Work task ->
Where the line containing "I62V with target N42, R118 and F122." appears in the entries below, begin there and output every line through the last, exactly, minus the pictures.

Provided information ->
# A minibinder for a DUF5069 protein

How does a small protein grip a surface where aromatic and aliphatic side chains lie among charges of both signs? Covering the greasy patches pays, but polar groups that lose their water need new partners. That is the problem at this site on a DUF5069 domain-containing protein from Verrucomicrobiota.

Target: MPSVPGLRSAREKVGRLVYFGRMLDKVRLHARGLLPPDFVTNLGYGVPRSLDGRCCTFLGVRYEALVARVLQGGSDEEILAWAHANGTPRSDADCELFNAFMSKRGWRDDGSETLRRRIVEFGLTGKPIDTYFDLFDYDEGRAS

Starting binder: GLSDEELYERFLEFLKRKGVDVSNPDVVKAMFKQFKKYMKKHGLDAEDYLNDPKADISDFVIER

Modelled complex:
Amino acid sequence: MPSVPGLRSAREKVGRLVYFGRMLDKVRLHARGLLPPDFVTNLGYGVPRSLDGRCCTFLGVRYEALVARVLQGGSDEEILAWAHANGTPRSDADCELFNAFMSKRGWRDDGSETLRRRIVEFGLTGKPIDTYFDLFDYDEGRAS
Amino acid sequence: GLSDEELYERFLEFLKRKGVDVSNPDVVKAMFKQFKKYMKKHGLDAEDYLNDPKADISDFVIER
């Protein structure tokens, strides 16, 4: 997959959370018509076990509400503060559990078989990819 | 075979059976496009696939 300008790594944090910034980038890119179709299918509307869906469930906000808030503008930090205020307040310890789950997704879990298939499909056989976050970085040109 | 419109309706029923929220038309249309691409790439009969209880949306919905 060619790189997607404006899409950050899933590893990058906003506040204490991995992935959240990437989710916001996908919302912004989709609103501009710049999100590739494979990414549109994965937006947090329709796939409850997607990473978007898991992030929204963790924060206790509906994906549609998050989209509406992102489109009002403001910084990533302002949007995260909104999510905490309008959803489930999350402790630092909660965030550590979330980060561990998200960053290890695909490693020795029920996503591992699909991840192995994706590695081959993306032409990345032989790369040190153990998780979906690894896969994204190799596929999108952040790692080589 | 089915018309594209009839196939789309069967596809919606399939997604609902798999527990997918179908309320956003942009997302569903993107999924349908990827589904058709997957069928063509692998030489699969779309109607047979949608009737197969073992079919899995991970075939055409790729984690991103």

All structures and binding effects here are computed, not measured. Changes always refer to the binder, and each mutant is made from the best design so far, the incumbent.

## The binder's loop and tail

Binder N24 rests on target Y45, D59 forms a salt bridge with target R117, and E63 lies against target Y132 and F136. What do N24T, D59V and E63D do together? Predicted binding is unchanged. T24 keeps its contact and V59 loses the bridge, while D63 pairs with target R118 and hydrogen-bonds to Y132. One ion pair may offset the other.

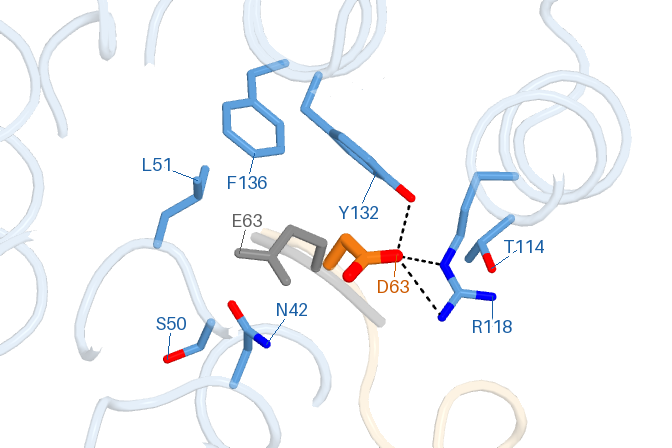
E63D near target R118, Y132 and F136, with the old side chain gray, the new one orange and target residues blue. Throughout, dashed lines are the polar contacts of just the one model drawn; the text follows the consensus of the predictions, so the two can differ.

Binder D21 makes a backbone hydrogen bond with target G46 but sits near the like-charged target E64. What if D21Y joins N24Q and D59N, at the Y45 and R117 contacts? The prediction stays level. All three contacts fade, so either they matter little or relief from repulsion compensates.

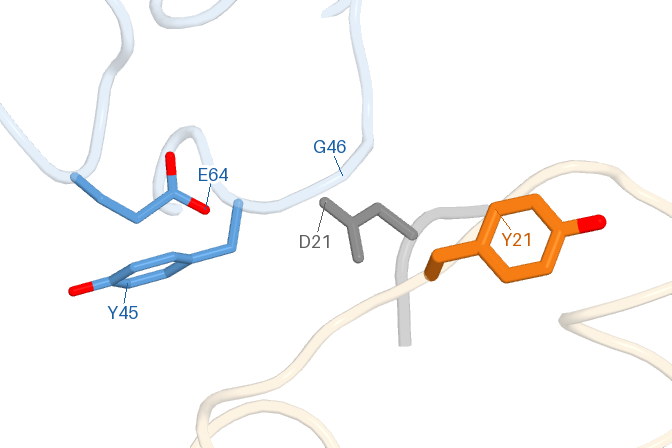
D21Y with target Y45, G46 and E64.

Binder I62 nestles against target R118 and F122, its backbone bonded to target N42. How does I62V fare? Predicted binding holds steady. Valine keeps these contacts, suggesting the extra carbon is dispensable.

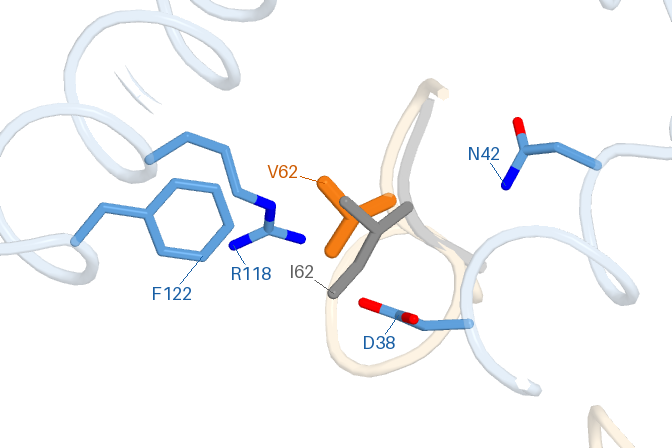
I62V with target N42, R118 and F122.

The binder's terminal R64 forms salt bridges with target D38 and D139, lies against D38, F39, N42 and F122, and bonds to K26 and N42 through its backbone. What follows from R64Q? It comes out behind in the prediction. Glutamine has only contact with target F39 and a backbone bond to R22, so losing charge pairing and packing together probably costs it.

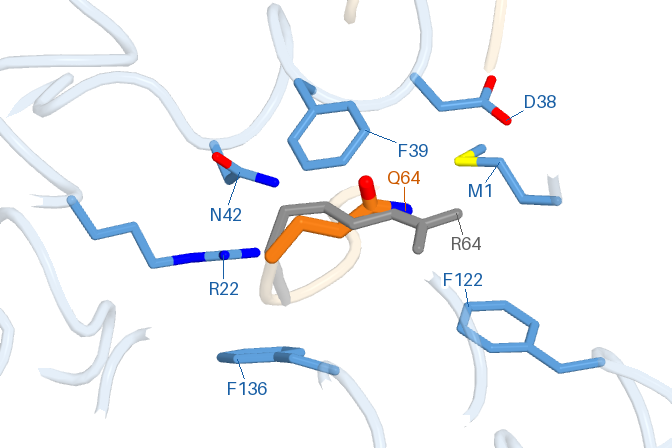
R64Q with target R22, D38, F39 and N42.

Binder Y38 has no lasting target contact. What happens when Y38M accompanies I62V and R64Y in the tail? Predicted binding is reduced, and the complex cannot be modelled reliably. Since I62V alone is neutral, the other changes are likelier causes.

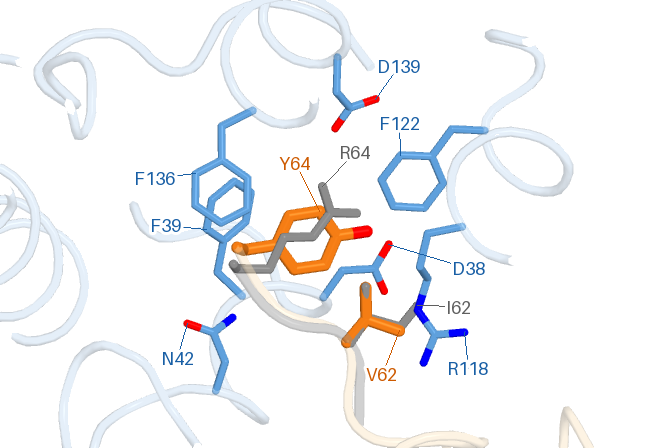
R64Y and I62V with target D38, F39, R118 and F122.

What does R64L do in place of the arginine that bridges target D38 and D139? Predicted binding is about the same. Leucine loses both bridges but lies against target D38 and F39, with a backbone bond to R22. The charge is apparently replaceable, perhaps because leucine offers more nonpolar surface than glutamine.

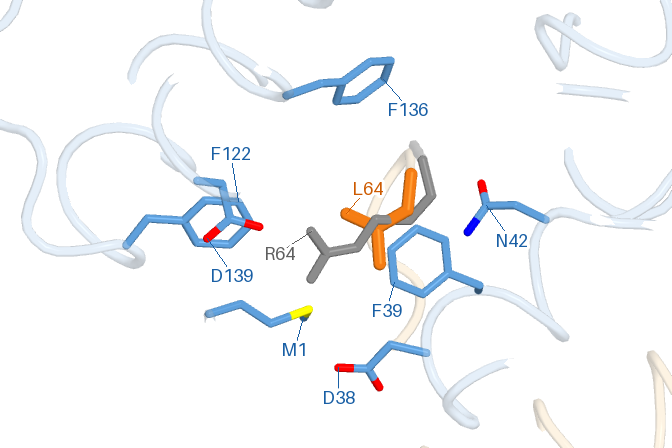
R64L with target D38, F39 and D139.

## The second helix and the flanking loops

Exercise result ->
I62V with target N42, R118 and F122.

The binder's terminal R64 forms salt bridges with target D38 and D139, lies against D38, F39, N42 and F122, and bonds to K26 and N42 through its backbone. What follows from R64Q? It comes out behind in the prediction. Glutamine has only contact with target F39 and a backbone bond to R22, so losing charge pairing and packing together probably costs it.

R64Q with target R22, D38, F39 and N42.

Binder Y38 has no lasting target contact. What happens when Y38M accompanies I62V and R64Y in the tail? Predicted binding is reduced, and the complex cannot be modelled reliably. Since I62V alone is neutral, the other changes are likelier causes.

R64Y and I62V with target D38, F39, R118 and F122.

What does R64L do in place of the arginine that bridges target D38 and D139? Predicted binding is about the same. Leucine loses both bridges but lies against target D38 and F39, with a backbone bond to R22. The charge is apparently replaceable, perhaps because leucine offers more nonpolar surface than glutamine.

R64L with target D38, F39 and D139.

## The second helix and the flanking loops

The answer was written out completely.